Nov 2, 2009, 9:14 AM

Post #5 of 20 (391 views)
Permalink
Re: Cisco vs. Juniper [In reply to]

Not wanting to disagree with the mighty Steinar :-)
If you have any significant amount of traffic you need to be sampling at
over 1/1000 or you will kill the link to main cpu. Juniper and our 3rd
party support company explicitly said "don't do it"

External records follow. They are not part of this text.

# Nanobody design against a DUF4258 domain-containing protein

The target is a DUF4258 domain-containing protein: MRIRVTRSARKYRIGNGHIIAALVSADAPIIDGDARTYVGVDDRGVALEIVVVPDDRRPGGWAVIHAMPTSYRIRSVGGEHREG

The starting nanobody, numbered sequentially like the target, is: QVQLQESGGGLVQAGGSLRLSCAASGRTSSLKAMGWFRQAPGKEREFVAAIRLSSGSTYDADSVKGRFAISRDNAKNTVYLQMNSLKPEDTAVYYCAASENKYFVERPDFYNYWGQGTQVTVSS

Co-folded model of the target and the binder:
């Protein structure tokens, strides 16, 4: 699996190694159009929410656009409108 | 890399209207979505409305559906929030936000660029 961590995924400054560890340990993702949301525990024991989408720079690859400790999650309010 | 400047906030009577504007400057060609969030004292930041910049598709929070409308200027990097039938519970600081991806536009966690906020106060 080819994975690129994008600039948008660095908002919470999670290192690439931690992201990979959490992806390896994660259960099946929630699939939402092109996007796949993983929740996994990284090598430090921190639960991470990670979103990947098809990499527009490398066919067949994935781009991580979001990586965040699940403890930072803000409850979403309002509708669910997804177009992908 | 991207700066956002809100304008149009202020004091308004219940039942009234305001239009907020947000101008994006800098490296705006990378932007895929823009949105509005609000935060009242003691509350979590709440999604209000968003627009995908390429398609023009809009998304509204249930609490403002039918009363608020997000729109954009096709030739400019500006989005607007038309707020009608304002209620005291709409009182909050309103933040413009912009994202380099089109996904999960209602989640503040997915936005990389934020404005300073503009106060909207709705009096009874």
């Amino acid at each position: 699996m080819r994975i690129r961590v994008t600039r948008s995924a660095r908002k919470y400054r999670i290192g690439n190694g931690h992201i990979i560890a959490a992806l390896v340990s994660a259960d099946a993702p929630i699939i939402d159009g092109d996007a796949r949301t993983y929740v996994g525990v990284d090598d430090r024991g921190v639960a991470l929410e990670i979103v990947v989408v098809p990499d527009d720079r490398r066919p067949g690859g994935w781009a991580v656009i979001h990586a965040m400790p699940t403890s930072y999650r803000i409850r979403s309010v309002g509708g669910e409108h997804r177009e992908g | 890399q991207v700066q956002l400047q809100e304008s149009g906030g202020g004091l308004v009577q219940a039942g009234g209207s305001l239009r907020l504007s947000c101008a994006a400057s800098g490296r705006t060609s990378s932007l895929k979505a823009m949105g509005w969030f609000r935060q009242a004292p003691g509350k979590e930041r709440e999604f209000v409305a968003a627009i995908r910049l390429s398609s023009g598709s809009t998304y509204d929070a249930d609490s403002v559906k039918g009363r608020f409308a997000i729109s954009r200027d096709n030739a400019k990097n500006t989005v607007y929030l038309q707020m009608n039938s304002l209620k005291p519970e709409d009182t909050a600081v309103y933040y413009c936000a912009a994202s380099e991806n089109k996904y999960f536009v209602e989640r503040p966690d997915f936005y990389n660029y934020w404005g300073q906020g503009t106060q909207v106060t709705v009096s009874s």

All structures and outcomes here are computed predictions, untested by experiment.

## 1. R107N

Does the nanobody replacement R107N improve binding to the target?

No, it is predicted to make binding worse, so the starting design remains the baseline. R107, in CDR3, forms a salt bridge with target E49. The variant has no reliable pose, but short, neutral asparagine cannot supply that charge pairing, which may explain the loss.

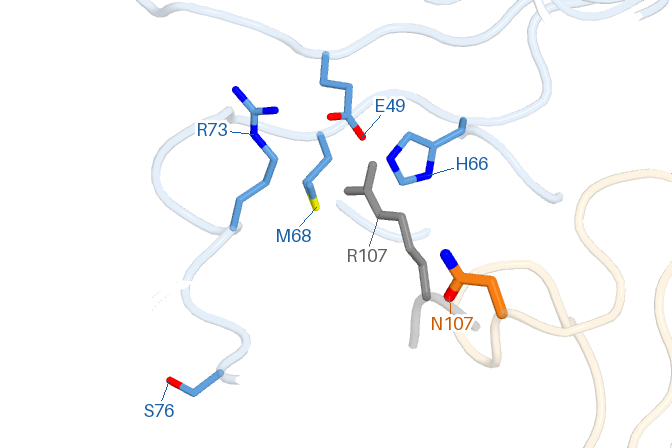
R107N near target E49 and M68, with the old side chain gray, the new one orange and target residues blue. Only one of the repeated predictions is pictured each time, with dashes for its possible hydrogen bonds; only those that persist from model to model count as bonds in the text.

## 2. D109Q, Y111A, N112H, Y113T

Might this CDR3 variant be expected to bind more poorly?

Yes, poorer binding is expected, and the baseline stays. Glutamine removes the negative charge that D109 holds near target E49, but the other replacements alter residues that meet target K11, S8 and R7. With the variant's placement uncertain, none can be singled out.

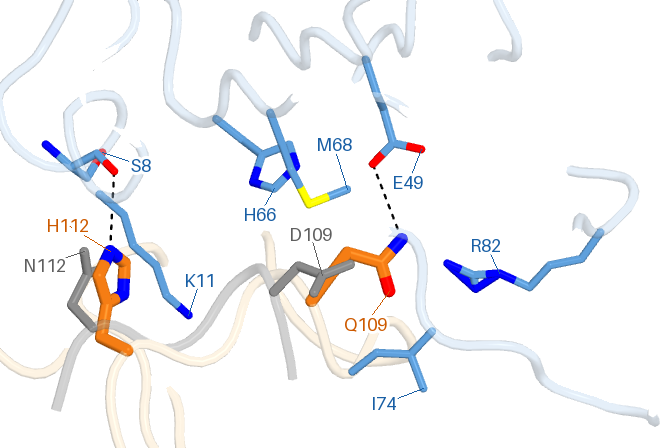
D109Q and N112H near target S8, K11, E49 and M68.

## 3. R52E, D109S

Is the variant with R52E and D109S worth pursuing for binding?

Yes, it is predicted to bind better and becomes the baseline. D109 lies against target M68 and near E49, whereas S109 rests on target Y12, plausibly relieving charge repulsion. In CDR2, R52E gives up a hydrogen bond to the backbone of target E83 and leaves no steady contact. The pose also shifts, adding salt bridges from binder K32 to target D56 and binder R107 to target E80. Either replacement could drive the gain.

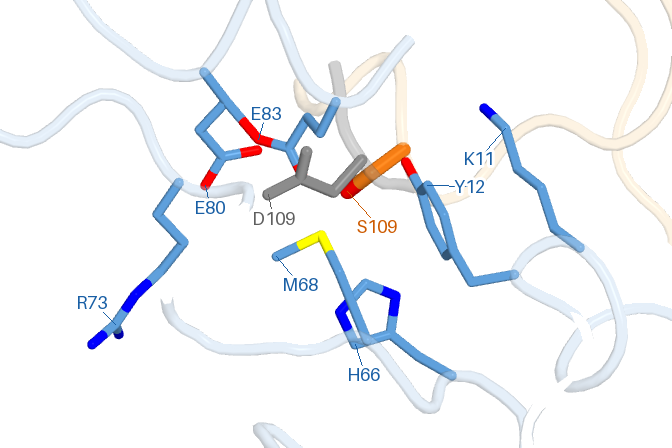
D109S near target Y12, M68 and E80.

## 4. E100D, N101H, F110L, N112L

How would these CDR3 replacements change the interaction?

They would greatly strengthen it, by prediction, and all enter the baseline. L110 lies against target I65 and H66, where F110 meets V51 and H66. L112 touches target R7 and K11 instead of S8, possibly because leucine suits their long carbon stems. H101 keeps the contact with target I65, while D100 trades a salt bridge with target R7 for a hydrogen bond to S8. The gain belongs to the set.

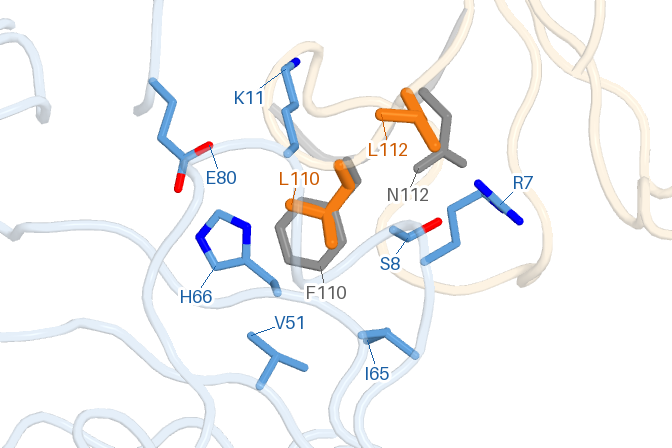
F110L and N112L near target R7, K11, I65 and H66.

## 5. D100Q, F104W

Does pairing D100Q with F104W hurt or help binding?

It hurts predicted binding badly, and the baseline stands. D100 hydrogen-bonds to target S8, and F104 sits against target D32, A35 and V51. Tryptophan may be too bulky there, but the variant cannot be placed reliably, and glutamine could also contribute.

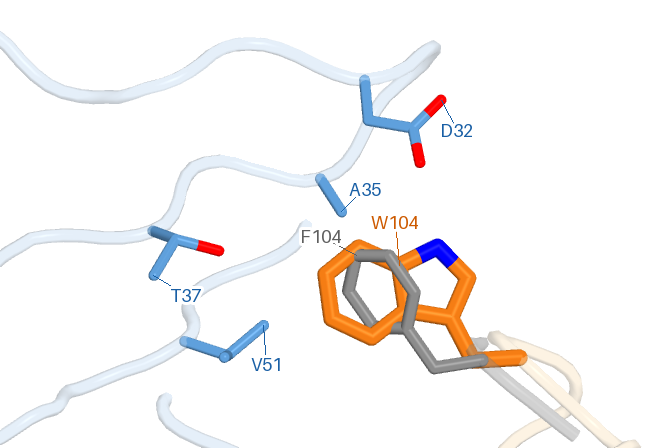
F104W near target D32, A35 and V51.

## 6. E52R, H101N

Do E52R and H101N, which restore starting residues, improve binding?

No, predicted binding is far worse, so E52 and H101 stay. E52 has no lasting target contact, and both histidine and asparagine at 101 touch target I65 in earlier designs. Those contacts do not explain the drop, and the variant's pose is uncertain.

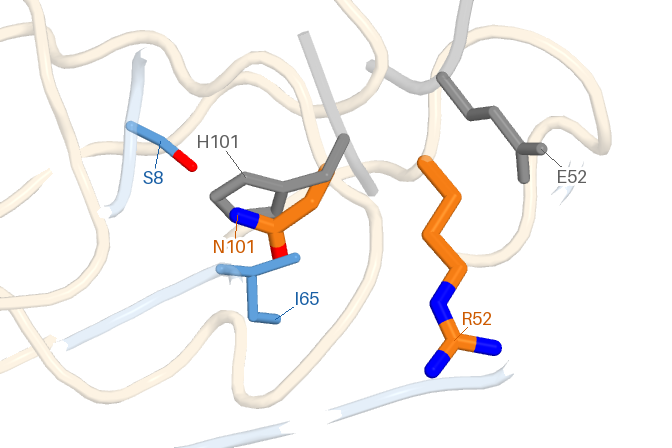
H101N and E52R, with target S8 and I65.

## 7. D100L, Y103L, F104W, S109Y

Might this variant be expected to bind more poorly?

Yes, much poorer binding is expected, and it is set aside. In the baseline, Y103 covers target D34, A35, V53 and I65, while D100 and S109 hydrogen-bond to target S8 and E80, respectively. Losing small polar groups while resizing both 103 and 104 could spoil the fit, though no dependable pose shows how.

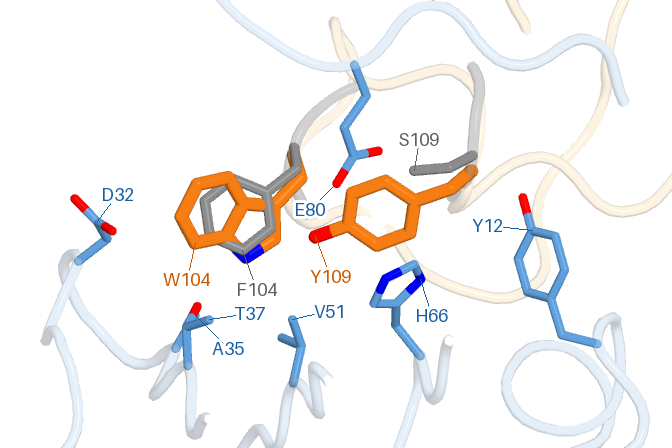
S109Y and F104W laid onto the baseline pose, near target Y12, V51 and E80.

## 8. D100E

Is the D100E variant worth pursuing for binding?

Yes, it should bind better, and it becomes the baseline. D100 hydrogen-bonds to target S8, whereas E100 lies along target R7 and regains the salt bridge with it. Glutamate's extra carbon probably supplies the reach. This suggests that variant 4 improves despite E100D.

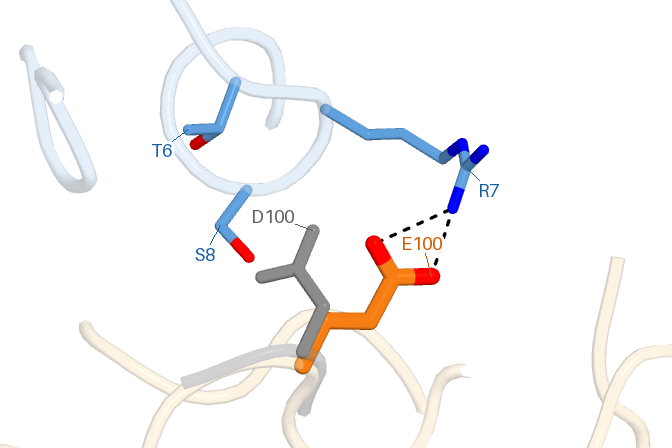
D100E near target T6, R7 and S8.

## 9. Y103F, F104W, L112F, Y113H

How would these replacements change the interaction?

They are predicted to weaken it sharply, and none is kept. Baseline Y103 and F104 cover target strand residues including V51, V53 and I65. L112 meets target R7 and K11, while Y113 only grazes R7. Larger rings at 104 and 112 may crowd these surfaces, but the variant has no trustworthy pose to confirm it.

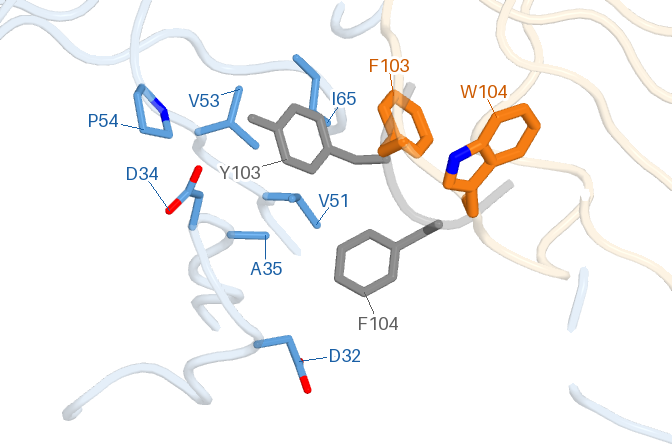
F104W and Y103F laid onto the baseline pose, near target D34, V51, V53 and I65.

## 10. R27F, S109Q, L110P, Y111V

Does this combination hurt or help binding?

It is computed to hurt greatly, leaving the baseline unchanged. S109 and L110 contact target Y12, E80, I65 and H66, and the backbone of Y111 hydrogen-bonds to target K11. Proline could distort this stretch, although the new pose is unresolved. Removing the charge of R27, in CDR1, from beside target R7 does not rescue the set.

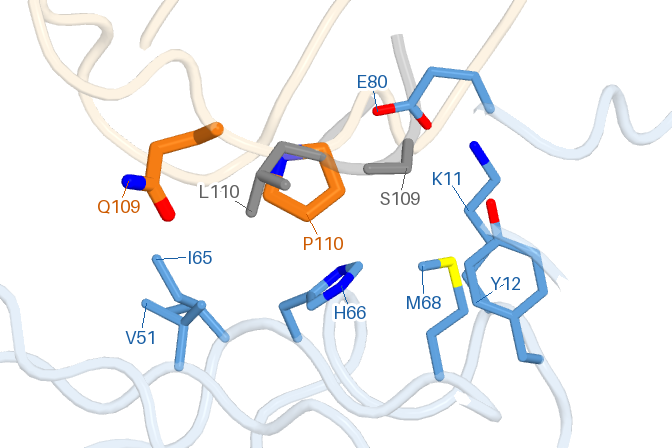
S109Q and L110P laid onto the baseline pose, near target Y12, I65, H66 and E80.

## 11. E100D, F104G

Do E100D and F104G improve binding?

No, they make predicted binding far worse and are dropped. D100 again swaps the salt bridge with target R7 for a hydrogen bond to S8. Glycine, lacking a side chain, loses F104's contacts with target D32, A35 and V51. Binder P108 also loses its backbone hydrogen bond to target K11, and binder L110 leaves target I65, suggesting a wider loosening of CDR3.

We had a couple of incidents where our traffic went to a full 1G and our
1/100 sampling totally killed the box.

Up until then, I thought if a M7i did anything, it did it at full line
rate, always.

Ian


-----Original Message-----
From: sthaug[at]nethelp.no [mailto:sthaug[at]nethelp.no]
Sent: 02 November 2009 15:53
To: Mackinnon, Ian
Cc: zeusdadog[at]gmail.com; cisco-nsp[at]puck.nether.net
Subject: Re: [c-nsp] Cisco vs. Juniper

> In the past I have compared M7i with ASR1k

The M7i is getting a bit long in the tooth, so a better comparison
might be ASR1k vs MX80. One important difference if you need a box
*now* is of course that MX80 has been announced but I haven't seen it
in the price lists yet.

> The major comparison seemed to be that for about the same sort of
money
> Cisco gave you a box with 4 Gig interfaces present whilst J gave you
> one, and adding more was very expensive.

Agreed, full capacity GigE ports on the M7i are expensive. However,
the (overbooked) 4 port IQ2 works very well.

> Throughputs would have been about the same, and one thing that bit us
on
> the Juniper side was you can't hope to use Netflow in a real
environment
> without an expensive services PIC.

Here I'd have to disagree. Sampled netflow works very well without a
services PIC. If you don't do sampling the situation is different.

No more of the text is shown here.